I've gone into detail before on my love of shitty political cartoons that I disagree with. In the midst of a bunch of fawning cartoons about Obama at Slate, there was this:
All the reasons that this cartoon is stupid are so numerous and obvious I won't go into them. I'll just let you soak it in. Really, cartoons that unintentionally mimic The Onion's intentionally awful editorials like the one below make me laugh. I love it when reality outdoes parody for ridiculousness. Also, no matter what, editorial cartoons are never really funny, but they can become transcendentally greatly awful when they apparently come from some paranoid, misanthropic crank who's scared of change and knows his way around a pen. I wish I could see what the artist of the above cartoon would have written about Lincoln's victory if he'd been alive then.

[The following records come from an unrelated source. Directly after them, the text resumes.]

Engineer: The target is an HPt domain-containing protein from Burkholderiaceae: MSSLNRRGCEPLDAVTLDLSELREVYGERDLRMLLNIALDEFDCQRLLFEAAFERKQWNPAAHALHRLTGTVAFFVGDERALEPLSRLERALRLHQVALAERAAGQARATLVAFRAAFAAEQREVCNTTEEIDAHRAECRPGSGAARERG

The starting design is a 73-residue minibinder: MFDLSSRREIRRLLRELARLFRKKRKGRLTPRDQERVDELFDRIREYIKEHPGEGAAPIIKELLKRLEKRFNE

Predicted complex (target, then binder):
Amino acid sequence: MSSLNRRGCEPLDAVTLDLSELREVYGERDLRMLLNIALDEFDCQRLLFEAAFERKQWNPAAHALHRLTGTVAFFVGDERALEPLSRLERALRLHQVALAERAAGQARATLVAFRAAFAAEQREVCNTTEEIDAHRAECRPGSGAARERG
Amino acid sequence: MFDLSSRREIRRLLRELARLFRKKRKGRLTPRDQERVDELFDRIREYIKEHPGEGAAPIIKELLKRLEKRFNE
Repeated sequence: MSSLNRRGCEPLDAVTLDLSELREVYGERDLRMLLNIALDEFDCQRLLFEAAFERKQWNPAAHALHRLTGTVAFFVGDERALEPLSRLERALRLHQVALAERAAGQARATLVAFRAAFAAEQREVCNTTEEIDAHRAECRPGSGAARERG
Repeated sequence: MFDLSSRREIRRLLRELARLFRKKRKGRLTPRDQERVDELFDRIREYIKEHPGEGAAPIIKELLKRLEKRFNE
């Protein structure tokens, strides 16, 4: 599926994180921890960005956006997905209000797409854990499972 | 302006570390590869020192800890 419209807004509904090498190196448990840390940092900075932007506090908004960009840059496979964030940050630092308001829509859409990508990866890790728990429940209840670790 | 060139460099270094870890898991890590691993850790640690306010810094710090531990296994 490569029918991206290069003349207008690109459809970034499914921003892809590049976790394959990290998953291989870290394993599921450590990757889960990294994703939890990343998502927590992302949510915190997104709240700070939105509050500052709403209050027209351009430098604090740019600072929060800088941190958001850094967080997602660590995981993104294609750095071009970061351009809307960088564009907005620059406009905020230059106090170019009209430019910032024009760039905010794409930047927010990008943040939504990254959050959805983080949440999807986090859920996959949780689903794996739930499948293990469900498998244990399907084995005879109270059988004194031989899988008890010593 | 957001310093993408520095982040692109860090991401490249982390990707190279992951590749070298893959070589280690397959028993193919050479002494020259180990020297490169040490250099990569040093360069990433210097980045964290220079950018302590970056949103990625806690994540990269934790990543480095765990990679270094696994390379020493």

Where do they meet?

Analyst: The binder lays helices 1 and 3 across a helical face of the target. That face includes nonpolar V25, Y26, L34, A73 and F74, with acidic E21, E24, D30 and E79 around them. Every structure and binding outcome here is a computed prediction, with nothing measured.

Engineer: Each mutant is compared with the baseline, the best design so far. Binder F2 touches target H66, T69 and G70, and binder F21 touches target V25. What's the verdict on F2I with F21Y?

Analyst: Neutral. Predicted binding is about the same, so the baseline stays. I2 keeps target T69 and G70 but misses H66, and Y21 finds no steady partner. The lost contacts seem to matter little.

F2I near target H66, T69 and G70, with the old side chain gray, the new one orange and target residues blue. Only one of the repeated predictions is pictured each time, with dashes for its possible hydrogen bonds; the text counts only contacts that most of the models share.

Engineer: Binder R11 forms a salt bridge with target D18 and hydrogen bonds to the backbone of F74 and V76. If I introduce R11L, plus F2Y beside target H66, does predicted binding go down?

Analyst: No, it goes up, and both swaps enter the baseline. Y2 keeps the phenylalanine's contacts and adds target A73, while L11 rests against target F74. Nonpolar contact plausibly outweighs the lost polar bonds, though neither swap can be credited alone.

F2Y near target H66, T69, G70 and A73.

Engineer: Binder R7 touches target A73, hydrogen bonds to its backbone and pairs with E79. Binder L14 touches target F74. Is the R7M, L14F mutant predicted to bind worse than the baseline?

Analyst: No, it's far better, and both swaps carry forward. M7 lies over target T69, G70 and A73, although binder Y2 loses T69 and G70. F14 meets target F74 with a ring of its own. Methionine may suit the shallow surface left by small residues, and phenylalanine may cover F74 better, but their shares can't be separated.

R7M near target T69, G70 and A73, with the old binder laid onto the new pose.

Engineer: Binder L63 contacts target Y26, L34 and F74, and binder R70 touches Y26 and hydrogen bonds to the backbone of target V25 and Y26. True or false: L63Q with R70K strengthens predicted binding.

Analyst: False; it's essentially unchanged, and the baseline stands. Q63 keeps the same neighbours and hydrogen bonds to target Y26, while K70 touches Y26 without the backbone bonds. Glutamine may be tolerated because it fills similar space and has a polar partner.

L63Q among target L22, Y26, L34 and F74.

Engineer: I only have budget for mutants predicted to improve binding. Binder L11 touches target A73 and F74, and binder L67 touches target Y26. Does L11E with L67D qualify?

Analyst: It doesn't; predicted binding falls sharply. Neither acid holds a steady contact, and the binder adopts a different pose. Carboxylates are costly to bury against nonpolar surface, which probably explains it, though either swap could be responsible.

Today I went into city center to pick up some Xmas gifts. I got my mom some earrings and myself some CDs - among them Death Cab For Cutie's Narrow Stairs. I've always been put off by Death Cab's extreme blandness coupled with Ben Gibbard's irritatingly writerly lyrics. It's the same mixture that has always kept me away from the Decemberists as well. I took a writing class once where the teacher talked about how distracting it is to the reader when they can "hear the writing," and that's what I feel about the lyrics of both bands. The lyrics that "She can't relax with his hand on the small of her back/ and as the flashbulbs burst, she holds a smile/ like someone would hold a crying child" are beautiful and evocative but they seem too calculated and unnatural to me. There's a coat of self-satisfaction on the whole thing.
Regardless, I was won over by the feeling and hooks of songs like "Cath..." and "I Will Possess Your Heart." At least, won over enough to plop down a few pounds for a used copy. All that's a backhanded way of saying that a band that I've always rolled my eyes at put out some songs that I think are really affecting. The rest of the album still sounds a bit like the soundtrack to an indie waiting room to me, but, you know...
What does it do for my mixed feelings about the album that Ben Gibbard looks kind of like Rainn Wilson mixed with a Hobbit in this video? I haven't decided yet.
The other CDs I picked up were Exile in Guyville and Portishead's Dummy, two albums that get blessed with the "classic" label a lot but I've never really given much time. I also got Under the Big Black Sun by X, The Ink Spots' Greatest Hits and an album called The Magic Wurlitzer that I was really excited about, but I kind of underestimated the annoyingness of the Wurlitzer as an instrument. It's pretty interminable. But it was cheap and I guess if I ever buy a skating rink and can't hire my own organ player I'm set.